In 2009, she became the chief financial officer of the Black Management Forum; she ultimately spent eight years at the Forum, rising to become managing director. Upon her appointment as managing director in 2016, she professed herself in favour of strict and punitive enforcement of transformation targets in South African companies.

== Business Leadership South Africa ==
In November 2017, she was appointed as the chief operating officer of Business Leadership South Africa (BLSA), working under her mentor, Bonang Mohale, who had recently been appointed as BLSA CEO. She succeeded Mohale as CEO on 1 July 2019.

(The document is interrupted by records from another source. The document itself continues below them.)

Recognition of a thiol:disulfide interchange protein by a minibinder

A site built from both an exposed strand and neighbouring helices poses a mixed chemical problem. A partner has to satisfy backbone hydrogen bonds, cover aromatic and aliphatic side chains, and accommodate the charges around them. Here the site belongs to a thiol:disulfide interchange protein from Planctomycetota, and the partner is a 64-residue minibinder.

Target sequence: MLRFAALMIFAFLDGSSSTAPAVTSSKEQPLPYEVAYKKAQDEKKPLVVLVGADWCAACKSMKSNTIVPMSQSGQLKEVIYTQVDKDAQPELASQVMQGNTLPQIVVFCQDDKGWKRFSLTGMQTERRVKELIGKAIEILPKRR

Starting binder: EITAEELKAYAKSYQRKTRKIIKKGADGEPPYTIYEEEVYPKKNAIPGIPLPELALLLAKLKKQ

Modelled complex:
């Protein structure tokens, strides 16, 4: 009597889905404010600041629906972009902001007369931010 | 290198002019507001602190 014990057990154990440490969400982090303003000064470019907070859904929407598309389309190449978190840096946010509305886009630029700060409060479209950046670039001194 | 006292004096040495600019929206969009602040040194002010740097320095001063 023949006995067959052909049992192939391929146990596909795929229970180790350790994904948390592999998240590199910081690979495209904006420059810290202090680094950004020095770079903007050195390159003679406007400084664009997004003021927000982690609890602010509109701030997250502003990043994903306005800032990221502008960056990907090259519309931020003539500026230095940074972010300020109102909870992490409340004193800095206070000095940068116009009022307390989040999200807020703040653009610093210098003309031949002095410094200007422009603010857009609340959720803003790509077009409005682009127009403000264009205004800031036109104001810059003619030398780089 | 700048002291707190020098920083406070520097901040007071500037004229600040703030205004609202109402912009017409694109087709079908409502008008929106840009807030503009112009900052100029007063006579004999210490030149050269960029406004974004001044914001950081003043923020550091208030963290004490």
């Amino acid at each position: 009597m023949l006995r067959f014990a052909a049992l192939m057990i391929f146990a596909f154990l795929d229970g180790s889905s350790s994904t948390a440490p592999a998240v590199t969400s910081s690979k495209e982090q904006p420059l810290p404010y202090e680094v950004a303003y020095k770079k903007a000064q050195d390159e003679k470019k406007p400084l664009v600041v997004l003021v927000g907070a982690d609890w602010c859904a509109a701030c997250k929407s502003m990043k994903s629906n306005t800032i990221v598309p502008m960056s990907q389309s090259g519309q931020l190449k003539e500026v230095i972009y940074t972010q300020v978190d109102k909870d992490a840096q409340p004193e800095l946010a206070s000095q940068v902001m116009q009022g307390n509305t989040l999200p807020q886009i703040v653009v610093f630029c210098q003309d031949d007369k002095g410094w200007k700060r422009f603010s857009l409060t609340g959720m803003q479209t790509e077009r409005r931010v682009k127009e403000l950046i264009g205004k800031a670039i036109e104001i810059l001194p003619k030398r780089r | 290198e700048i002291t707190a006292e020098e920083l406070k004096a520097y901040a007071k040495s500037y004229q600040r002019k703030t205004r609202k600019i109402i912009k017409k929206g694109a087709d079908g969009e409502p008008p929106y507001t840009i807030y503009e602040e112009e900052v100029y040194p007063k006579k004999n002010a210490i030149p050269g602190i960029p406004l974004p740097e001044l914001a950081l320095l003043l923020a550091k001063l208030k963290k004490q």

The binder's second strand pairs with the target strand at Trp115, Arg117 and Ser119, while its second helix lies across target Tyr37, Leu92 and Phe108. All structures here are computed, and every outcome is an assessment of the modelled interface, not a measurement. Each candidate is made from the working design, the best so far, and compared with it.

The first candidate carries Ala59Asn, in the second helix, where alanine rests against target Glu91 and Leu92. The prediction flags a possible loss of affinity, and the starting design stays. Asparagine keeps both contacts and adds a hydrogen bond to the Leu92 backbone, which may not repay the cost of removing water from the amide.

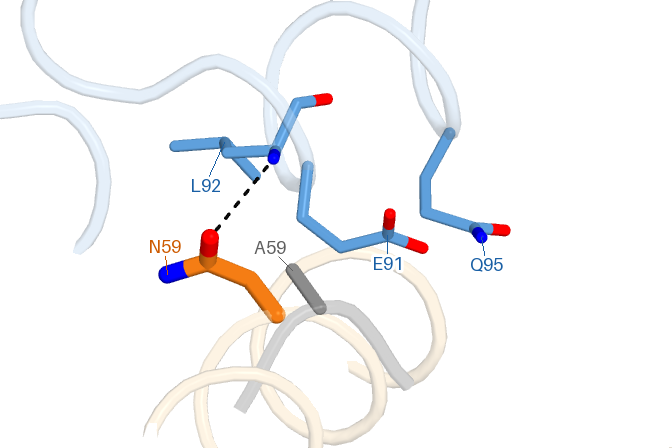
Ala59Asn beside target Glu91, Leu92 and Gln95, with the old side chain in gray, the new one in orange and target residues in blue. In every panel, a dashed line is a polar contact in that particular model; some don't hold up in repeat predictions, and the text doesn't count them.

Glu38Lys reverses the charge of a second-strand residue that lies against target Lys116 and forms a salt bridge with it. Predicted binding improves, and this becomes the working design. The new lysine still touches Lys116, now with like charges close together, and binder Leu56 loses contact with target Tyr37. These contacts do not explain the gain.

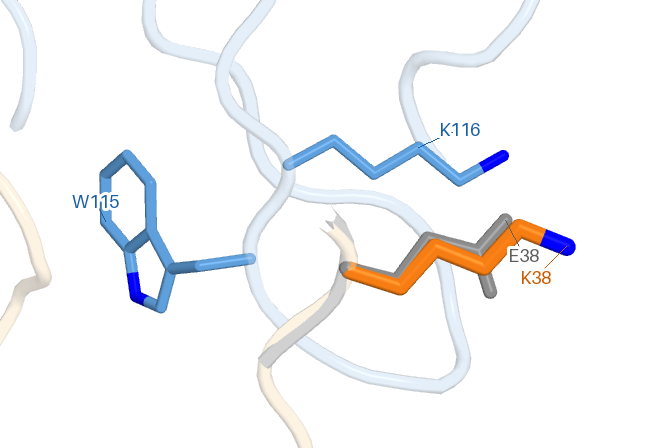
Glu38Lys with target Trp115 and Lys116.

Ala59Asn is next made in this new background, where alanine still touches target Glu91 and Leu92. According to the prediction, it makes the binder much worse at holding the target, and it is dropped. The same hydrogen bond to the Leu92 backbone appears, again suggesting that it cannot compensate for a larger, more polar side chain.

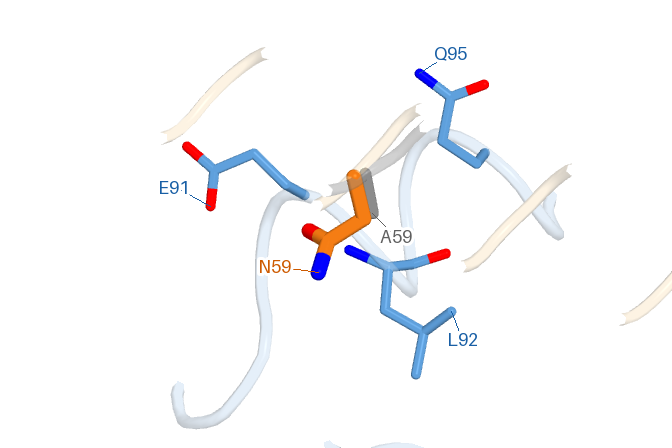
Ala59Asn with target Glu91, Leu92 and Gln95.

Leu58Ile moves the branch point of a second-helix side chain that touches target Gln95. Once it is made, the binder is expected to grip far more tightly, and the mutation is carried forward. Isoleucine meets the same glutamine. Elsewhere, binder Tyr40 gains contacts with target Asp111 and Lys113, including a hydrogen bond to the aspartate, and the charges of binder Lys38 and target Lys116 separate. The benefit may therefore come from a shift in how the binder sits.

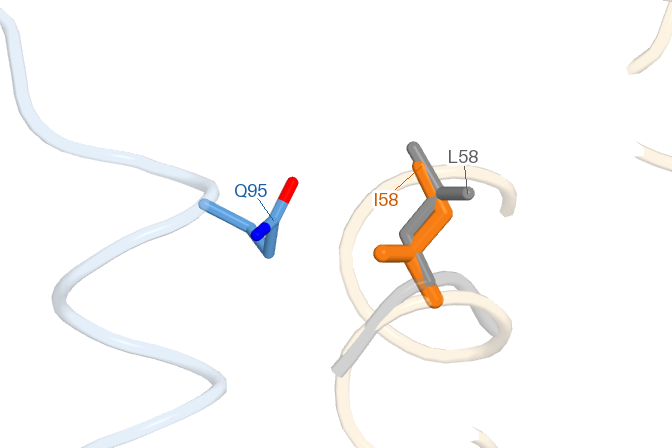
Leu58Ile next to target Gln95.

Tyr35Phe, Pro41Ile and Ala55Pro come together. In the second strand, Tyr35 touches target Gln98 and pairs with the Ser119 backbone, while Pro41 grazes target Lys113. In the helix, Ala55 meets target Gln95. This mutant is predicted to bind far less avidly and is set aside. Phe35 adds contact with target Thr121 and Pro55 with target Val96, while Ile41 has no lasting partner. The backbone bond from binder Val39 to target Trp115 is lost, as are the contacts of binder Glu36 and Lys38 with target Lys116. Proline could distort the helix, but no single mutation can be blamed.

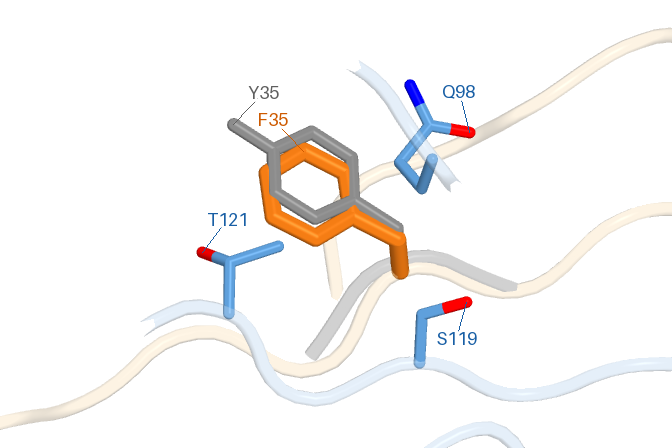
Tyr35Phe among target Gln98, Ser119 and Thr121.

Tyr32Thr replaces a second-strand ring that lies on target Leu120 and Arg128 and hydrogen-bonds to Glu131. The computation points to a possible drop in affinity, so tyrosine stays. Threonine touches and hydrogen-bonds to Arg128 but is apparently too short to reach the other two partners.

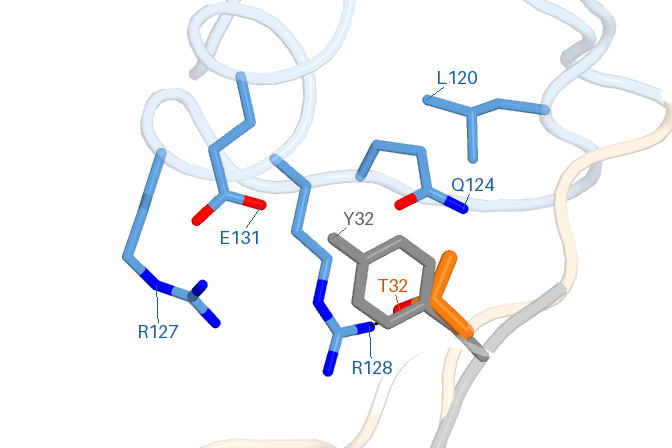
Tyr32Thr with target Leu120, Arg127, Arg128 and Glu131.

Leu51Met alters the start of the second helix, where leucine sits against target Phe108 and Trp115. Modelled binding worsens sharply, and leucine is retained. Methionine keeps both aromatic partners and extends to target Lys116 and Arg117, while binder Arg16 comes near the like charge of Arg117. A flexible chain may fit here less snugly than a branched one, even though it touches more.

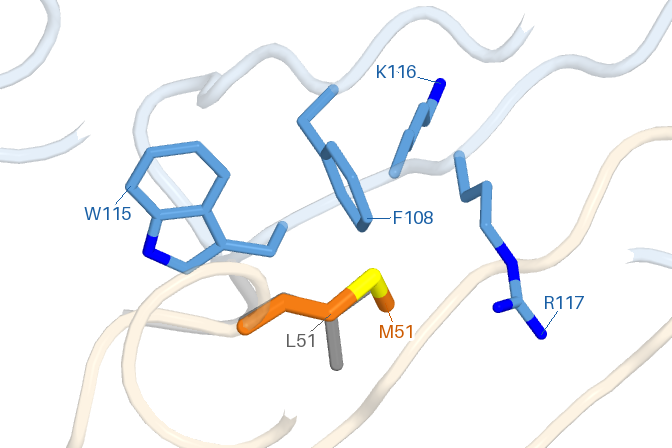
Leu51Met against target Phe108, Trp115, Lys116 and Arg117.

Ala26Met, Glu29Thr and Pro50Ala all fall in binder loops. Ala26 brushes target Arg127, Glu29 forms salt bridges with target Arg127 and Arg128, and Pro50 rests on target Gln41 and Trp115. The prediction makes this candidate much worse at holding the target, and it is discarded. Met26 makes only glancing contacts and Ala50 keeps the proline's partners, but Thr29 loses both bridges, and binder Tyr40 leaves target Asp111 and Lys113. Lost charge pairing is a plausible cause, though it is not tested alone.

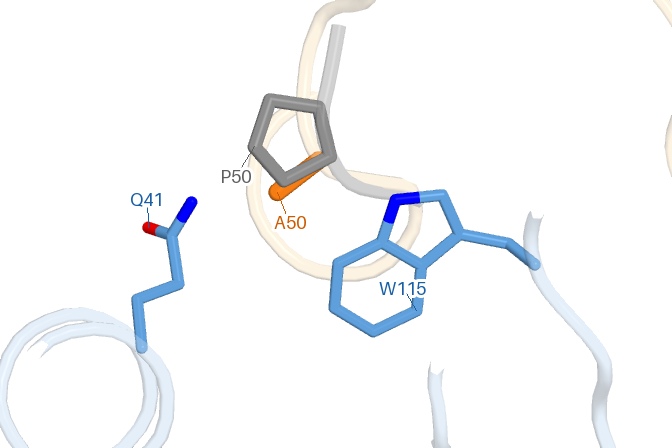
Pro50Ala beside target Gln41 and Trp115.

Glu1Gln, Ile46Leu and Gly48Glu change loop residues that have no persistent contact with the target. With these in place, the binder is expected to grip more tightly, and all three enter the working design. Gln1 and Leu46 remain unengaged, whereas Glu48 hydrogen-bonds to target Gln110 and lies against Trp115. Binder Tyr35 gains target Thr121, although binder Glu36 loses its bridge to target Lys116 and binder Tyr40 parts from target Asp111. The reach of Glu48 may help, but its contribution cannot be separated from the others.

Simultaneously, between 2018 and 2022, Mavuso was a member of the board of Eskom; she was appointed to her seat in January 2018, when the board was chaired by Jabu Mabuza. In April 2022, she made national headlines for walking out of a meeting between the board and Parliament's Standing Committee on Public Accounts. When Mavuso told the Committee that the board and André de Ruyter would not accept being made "the fall guy for this ANC-led government" and its "mess" (the ongoing energy crisis), Committee chairperson Mkhuleko Hlengwa told Mavuso to "Either behave yourself or excuse yourself from this meeting" and she promptly excused herself. The Ministry of Public Enterprises called Mavuso's conduct "unbecoming", but Mavuso maintained that she had no obligation to "behave and be pliable to Parliament". She resigned from the Eskom board in September 2022.

Mavuso also was on the board of Business Unity South Africa. Her weekly newsletter, serialised in several newspapers, has a wide readership in South Africa.

== Personal life ==
As of 2016, Mavuso had two young children. She lives in Johannesburg.